**What you will do**
For the entries below, work out how many lines include the string "rests", then write only that number.
++++ Supplied records ++++
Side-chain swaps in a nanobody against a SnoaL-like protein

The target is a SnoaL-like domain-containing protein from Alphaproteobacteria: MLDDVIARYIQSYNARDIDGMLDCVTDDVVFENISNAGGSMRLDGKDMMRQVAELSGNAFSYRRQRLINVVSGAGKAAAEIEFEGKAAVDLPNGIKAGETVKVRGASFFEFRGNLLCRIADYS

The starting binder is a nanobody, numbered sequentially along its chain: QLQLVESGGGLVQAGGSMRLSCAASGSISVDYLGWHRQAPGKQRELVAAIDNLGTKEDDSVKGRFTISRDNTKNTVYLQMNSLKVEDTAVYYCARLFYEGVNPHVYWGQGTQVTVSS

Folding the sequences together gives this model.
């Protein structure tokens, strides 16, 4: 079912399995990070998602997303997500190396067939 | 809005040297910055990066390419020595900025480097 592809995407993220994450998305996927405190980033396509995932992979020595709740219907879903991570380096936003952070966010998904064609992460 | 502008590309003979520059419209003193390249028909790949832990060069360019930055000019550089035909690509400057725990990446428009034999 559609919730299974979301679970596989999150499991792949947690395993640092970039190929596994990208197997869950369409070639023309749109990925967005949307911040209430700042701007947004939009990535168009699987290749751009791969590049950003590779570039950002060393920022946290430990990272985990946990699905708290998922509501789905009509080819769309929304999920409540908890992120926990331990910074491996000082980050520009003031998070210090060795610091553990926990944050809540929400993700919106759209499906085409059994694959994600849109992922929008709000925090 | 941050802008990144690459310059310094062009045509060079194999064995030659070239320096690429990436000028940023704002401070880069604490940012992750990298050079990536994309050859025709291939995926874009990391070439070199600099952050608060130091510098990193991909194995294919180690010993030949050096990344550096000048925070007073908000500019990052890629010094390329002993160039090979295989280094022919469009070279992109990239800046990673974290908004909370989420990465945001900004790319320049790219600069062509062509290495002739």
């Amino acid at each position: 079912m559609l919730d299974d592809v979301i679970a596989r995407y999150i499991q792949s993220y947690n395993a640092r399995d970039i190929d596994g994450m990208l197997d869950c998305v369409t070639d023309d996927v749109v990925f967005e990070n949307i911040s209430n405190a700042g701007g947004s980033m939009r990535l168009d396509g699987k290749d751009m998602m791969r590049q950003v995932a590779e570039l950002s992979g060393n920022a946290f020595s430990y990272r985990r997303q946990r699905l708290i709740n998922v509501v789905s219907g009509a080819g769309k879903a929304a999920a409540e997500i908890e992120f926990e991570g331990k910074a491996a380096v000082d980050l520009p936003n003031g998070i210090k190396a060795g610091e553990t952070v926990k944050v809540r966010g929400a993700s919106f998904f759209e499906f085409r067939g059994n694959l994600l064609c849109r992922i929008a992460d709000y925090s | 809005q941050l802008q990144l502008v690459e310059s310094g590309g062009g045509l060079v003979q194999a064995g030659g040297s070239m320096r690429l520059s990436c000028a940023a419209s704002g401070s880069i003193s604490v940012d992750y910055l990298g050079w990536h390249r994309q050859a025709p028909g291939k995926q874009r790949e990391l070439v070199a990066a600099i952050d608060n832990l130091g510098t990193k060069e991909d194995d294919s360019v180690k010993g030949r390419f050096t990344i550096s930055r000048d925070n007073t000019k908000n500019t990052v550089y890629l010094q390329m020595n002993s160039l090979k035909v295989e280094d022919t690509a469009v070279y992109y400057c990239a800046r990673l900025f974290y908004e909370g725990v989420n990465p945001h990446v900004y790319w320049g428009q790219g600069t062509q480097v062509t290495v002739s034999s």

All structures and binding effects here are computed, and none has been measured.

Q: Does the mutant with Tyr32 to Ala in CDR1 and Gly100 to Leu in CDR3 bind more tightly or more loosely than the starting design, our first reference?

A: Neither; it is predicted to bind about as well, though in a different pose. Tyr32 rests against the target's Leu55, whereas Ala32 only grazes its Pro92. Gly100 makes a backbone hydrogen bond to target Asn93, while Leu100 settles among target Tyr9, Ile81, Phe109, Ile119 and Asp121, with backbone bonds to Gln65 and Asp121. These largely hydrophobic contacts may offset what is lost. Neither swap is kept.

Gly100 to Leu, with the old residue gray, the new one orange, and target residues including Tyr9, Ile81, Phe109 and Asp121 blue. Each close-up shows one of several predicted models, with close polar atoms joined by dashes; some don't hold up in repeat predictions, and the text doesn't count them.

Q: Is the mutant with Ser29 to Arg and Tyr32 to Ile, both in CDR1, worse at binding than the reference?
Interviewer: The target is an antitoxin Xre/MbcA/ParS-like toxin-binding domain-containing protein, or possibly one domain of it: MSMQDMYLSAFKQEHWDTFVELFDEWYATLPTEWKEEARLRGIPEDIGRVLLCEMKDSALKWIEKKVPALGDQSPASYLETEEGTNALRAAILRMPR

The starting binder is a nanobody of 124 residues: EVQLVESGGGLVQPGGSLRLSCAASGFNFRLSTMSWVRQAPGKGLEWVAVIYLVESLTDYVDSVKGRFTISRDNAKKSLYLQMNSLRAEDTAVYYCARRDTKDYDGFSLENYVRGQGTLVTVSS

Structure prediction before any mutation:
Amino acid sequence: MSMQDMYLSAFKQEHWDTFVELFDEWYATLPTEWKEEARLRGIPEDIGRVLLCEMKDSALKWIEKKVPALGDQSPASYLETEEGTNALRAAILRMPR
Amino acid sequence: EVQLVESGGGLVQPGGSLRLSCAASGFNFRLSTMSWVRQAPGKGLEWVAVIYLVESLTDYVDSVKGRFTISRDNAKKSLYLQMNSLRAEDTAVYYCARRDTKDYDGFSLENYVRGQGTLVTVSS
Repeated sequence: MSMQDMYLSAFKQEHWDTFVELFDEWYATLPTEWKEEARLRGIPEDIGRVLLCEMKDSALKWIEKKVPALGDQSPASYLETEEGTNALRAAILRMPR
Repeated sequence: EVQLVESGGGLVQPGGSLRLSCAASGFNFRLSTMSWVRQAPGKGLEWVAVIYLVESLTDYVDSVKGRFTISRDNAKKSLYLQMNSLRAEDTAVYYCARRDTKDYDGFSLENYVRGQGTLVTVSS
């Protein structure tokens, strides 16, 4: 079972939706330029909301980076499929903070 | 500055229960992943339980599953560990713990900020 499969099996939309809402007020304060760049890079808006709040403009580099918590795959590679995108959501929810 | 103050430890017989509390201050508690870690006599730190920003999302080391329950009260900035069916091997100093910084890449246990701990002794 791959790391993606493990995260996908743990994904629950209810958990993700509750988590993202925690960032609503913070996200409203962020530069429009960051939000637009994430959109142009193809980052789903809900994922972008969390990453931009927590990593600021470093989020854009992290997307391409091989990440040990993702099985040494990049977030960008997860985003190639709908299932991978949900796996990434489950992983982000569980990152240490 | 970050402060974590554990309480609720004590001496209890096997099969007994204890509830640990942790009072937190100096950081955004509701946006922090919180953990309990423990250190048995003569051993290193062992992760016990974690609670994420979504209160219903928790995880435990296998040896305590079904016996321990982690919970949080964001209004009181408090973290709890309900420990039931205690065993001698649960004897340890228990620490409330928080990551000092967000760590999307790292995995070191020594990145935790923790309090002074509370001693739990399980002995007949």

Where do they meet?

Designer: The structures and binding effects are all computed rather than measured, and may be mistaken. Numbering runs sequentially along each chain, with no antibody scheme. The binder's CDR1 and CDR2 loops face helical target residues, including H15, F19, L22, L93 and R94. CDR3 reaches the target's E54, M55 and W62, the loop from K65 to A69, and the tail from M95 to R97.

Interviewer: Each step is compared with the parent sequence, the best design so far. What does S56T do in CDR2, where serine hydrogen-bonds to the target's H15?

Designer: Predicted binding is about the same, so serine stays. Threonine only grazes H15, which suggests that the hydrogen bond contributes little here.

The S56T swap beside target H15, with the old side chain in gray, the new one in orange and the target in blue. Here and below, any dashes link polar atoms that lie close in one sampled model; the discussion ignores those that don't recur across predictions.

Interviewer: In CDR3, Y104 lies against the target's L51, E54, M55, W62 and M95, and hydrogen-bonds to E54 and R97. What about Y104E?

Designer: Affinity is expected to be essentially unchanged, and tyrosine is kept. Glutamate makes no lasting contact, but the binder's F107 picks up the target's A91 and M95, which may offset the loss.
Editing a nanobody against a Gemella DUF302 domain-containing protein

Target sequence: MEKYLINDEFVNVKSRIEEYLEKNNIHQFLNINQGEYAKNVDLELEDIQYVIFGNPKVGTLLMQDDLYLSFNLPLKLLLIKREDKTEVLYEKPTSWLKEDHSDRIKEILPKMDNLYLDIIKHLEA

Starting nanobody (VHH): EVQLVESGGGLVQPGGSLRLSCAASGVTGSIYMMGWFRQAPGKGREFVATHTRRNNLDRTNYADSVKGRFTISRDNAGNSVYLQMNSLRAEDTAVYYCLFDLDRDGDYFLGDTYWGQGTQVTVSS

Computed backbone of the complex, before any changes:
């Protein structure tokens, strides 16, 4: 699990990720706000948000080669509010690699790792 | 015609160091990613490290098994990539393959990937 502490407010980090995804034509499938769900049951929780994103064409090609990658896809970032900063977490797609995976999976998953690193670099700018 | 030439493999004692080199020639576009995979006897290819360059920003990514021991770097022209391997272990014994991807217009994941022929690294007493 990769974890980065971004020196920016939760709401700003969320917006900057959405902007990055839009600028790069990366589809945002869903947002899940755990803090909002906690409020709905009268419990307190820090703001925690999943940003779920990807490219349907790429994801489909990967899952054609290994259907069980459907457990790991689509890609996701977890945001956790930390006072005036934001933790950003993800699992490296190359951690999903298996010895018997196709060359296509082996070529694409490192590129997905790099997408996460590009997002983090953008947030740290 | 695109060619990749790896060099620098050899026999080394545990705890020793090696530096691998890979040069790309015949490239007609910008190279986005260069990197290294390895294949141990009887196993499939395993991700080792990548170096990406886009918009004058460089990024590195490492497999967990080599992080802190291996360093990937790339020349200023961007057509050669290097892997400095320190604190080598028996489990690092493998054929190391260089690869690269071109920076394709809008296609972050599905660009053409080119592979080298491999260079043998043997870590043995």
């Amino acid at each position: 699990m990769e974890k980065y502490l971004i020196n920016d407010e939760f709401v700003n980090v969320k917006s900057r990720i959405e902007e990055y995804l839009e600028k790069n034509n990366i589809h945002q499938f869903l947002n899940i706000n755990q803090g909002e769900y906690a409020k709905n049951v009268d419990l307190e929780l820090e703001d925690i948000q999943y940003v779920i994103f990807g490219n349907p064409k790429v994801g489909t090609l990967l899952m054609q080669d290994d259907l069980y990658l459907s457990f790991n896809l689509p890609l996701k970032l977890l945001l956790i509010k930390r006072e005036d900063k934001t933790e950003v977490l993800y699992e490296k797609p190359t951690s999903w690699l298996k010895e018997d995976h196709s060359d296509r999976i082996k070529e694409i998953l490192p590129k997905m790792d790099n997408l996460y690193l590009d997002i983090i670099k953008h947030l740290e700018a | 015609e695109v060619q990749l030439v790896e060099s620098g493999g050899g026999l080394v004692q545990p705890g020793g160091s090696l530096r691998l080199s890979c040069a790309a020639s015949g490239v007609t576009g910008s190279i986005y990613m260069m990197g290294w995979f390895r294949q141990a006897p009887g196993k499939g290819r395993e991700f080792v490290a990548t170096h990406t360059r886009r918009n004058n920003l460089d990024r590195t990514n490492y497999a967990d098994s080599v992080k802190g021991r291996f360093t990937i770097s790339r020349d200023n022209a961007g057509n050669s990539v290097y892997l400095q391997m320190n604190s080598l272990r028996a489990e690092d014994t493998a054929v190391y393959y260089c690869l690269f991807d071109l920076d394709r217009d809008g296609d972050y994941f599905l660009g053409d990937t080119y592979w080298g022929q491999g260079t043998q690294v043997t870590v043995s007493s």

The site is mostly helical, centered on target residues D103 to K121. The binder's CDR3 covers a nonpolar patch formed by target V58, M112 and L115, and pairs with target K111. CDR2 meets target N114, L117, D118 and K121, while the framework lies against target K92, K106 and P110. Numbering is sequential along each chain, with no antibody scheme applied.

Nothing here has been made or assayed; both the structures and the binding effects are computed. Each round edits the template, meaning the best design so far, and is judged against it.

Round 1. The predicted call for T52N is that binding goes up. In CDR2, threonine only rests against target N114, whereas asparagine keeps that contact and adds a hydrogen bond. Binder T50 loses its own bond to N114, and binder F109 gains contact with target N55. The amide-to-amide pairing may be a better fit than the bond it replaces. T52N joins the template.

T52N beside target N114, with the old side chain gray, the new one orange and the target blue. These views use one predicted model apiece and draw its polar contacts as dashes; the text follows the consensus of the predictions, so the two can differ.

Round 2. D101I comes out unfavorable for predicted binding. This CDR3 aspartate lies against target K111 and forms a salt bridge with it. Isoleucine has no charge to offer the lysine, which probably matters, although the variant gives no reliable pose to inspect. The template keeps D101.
++++
**Your response**
2